One "colleague" undergoing radiotherapy has already developed cellulitis, a complication in around 5% of the patients. The link is 18+ only, it has ghastly photos! So it is still early days to say how well Jan will do...we keep praying.

Tuesday, May 27, 2008

Fatigue from radiotherapy

Fatigue seems to be hitting, a common effect, but I am reassured it should not be permanent

This interesting post suggests resilience is a factor, so psychology does affect outcome. Also taking exercise minimises fatigue, so Jan is still walking quite a bit, such as taking the train to the radiotherapy hospital, no taxis or cars!

We read that patients who take charge of their treatment do better than those who are more "docile", so again psychology seems important. I encourage Jan to not be too docile!

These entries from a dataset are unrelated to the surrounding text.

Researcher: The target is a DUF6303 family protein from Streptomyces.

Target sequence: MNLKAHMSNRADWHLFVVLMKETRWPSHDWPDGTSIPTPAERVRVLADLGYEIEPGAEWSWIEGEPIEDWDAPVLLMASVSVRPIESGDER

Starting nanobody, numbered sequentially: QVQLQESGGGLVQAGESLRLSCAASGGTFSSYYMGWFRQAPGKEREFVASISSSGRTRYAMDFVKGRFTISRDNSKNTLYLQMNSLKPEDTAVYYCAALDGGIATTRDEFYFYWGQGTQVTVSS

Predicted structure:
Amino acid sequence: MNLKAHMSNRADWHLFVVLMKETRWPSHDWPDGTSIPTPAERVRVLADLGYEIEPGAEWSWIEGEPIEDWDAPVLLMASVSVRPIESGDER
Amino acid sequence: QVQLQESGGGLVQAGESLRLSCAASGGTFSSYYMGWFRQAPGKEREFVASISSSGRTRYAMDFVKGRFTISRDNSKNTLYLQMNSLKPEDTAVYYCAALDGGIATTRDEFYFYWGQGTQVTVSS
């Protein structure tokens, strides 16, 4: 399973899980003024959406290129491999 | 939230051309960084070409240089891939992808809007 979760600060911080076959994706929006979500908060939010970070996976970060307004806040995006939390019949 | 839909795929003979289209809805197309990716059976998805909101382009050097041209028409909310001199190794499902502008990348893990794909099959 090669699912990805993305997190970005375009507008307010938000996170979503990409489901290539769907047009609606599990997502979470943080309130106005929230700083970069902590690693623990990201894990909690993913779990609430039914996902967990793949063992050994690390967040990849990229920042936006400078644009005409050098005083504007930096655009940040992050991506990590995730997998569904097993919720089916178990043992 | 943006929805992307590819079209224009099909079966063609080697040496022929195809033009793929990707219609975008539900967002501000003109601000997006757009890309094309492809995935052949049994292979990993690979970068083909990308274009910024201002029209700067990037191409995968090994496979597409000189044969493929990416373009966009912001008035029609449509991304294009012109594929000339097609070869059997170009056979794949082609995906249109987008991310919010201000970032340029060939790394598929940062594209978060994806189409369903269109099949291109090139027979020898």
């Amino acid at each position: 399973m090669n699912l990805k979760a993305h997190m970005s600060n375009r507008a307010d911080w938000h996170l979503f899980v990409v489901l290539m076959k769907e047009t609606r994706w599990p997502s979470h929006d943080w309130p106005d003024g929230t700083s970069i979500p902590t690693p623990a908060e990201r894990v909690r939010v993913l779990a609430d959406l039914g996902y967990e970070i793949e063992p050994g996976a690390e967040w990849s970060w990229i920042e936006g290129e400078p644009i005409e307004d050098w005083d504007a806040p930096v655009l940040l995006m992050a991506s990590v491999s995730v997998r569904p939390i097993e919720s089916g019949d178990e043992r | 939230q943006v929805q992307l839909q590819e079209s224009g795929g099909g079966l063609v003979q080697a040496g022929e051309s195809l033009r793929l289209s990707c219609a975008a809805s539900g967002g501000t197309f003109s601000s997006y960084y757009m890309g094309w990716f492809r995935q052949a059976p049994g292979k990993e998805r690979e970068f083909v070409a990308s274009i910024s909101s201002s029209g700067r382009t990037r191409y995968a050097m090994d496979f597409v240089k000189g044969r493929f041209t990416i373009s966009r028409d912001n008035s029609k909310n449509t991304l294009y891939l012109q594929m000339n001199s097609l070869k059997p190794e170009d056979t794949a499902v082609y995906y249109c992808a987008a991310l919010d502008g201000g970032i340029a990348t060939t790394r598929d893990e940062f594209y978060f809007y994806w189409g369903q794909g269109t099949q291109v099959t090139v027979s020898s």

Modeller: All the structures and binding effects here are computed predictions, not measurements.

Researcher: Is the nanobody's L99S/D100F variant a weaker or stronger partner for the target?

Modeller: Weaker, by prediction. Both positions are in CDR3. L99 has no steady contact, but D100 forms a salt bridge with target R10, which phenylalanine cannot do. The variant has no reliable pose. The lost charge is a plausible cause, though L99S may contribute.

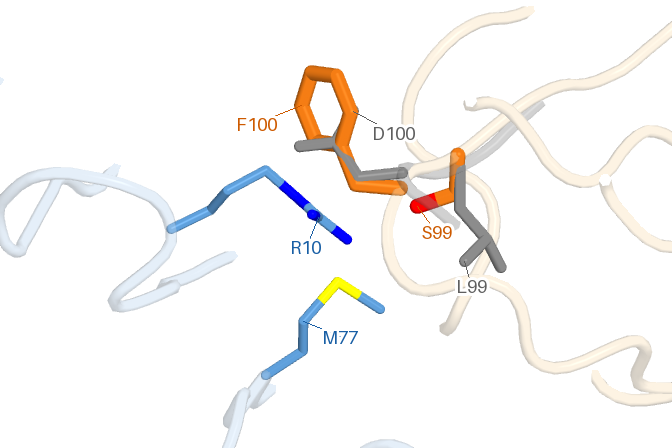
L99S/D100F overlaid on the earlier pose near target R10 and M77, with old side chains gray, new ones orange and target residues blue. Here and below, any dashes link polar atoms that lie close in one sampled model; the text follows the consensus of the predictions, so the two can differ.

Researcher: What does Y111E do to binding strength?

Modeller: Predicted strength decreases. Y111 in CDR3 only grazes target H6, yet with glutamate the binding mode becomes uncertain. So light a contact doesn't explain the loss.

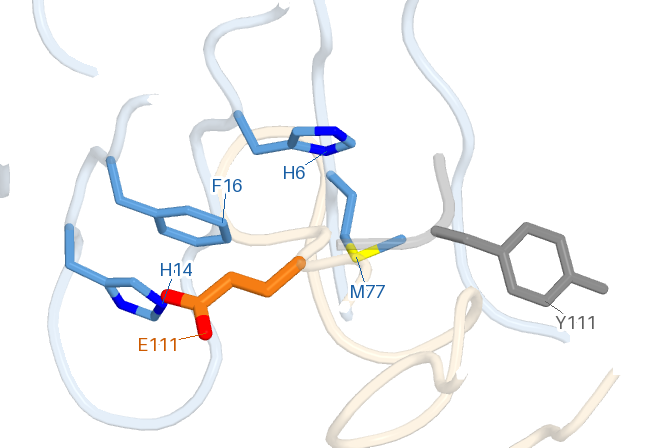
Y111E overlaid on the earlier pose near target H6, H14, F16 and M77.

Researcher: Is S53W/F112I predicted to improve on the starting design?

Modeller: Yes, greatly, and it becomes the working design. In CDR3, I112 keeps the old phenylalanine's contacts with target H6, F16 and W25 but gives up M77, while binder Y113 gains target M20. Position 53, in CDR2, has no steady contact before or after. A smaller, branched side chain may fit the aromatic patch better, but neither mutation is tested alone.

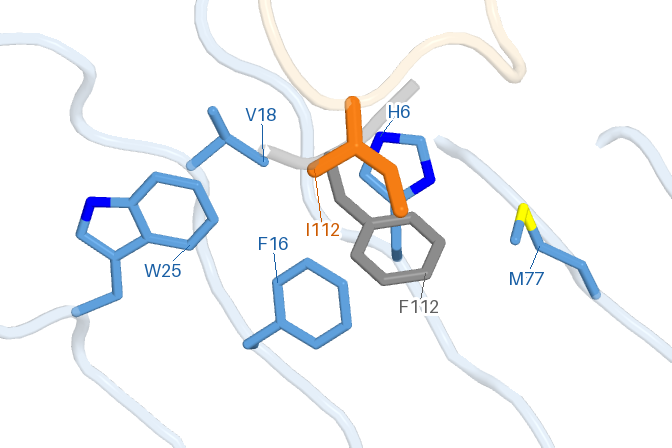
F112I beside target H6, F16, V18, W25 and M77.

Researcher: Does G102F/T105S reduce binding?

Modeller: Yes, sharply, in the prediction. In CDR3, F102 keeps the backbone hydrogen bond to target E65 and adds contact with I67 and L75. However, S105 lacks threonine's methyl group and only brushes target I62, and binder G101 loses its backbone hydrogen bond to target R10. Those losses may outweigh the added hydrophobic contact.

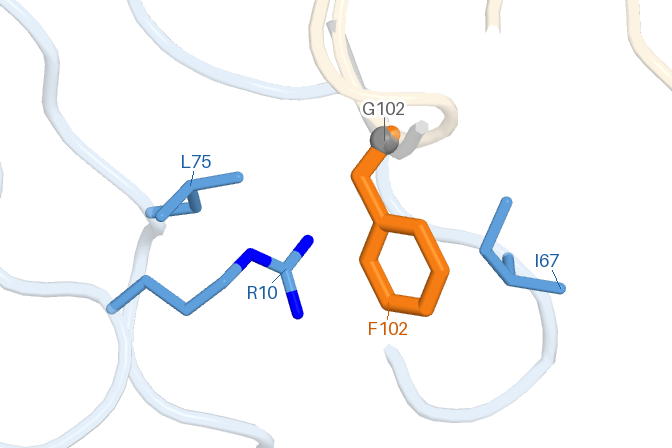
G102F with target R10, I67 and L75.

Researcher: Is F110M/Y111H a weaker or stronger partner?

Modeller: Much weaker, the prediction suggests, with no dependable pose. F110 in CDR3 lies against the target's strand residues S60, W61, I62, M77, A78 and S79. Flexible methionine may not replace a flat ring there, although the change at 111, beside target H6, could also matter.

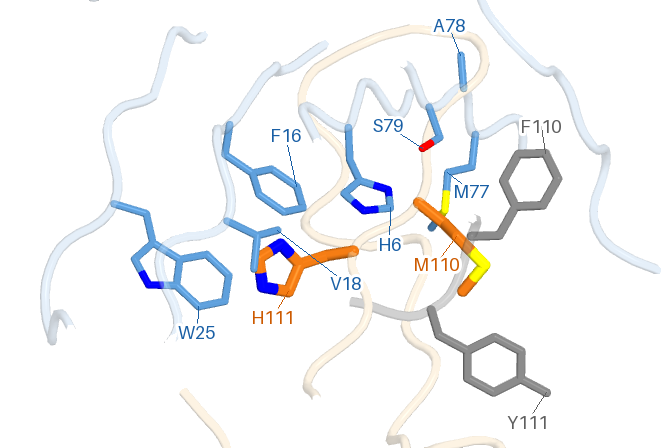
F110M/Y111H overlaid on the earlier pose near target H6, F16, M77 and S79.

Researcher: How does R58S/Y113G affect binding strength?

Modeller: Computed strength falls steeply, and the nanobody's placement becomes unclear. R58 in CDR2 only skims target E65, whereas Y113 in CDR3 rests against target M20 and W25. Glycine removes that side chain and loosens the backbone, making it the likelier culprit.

Jan has had 75% of the radiotherapy. She refused to use "emulsifying ointment" as recommended by the NHS, but used Cavilon as trialled at Wollongong. She is known as "the lady who is using Cavilon", so it must be a talking point at the hospital. So far her skin reaction is minor...great news, but it has yet to peak 7 - 10 days after therapy is completed.... One nurse suggested her breast was pink, I suspect a lie to discourage others from refusing their emulsifying ointment!

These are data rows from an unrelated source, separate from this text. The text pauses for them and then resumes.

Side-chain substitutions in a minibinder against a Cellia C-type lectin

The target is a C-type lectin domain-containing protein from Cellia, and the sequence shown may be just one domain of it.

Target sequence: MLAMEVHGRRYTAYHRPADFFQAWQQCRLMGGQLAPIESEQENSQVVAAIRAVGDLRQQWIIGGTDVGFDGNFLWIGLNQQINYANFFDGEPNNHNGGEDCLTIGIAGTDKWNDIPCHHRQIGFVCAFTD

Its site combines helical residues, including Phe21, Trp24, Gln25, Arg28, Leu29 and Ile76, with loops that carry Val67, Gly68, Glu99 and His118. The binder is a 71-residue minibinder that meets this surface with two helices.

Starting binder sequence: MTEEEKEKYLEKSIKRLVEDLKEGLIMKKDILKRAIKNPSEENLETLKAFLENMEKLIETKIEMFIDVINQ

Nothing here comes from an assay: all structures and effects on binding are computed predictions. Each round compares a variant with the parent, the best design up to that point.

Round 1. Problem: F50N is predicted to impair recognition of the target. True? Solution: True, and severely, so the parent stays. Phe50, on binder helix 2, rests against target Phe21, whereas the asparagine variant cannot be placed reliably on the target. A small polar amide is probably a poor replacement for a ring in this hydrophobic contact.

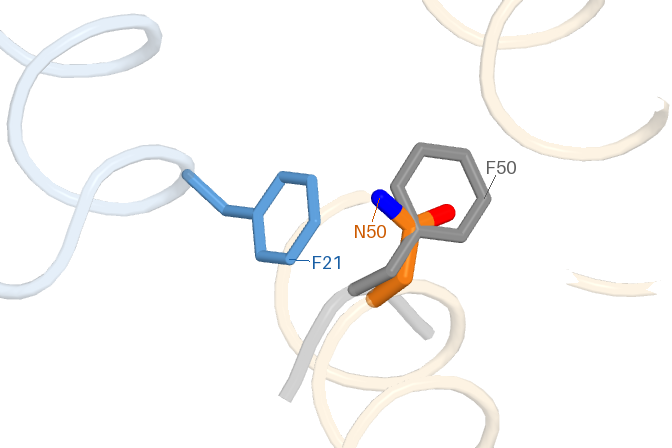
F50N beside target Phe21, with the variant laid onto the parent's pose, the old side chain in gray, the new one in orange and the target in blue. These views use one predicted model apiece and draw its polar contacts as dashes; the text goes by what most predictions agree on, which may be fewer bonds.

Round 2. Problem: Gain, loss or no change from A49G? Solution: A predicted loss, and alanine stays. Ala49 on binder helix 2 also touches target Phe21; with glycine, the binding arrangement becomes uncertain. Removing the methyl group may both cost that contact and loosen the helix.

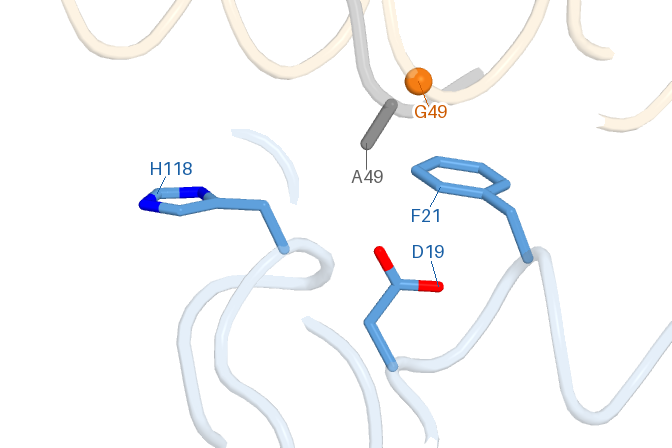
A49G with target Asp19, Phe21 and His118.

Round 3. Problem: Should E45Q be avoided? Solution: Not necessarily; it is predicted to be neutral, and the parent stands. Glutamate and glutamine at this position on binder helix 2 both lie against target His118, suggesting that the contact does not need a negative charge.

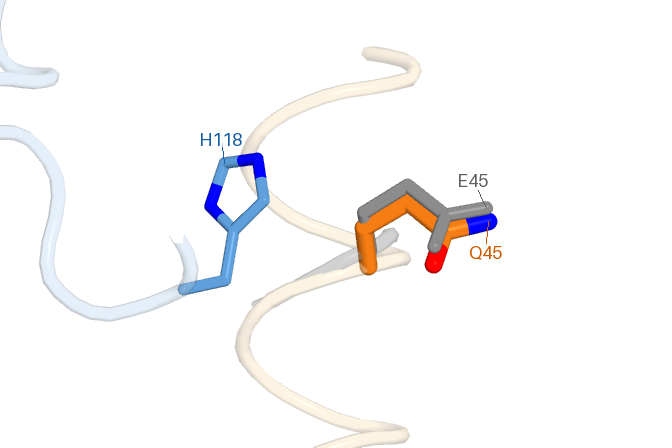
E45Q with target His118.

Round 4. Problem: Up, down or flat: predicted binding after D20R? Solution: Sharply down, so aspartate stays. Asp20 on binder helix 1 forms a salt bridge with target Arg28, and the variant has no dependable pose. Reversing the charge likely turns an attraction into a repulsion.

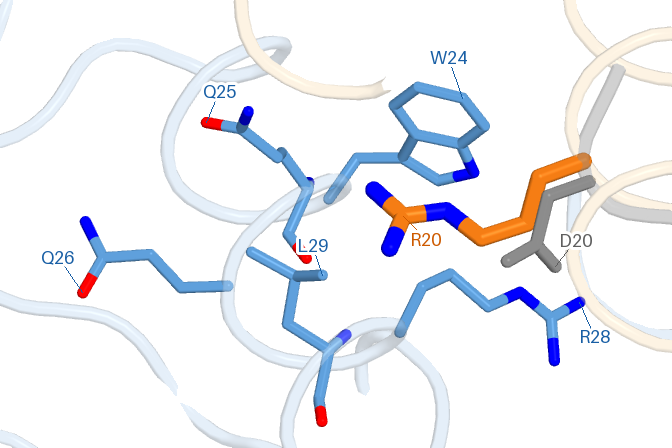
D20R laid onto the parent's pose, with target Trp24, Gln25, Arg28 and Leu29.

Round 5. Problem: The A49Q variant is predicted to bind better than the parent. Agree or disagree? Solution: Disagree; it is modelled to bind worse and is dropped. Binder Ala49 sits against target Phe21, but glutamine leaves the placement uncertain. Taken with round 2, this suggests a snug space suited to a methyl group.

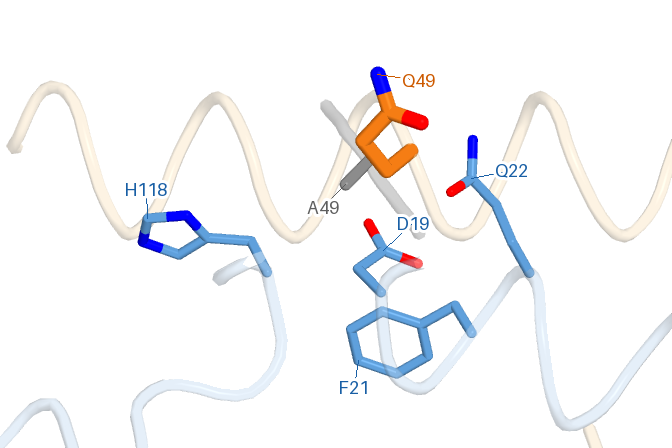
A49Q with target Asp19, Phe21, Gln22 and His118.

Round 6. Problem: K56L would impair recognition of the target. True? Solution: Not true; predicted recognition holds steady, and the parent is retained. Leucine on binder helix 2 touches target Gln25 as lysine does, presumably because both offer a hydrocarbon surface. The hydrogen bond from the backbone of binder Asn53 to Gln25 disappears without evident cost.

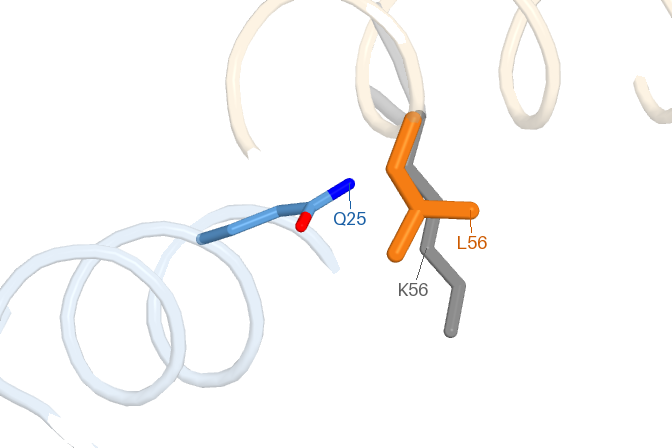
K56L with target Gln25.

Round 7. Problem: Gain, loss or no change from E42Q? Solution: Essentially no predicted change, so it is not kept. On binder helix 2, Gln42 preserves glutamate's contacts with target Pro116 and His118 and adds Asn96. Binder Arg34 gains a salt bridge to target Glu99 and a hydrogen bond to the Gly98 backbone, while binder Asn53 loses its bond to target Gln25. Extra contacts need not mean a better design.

Jan is also taking tumeric capsules, which also claim to minimise skin damage. Jan insisted on bouncing this idea off two pharmacists before taking them, in spite of me saying would you ask them if you could eat brown bread during radiotherapy? I see tumeric as just another food. Fortunately the hospital has many Indian staff, so they were not the least concerned by the use of tumeric, making comments such as "its just a spice"

Thursday, May 15, 2008

UK professor backs curcumin

Great, local stuff, and a University Professor to boot. He directs 4 researchers at Leicester, looking at curry and red wine as aids against cancer. To get funding of course he calls them curcumin and resveratrol. I doubt politicians understand such long words, otherwise how would he get taxpayers to fund his evenings out for a wine and curry and call it work?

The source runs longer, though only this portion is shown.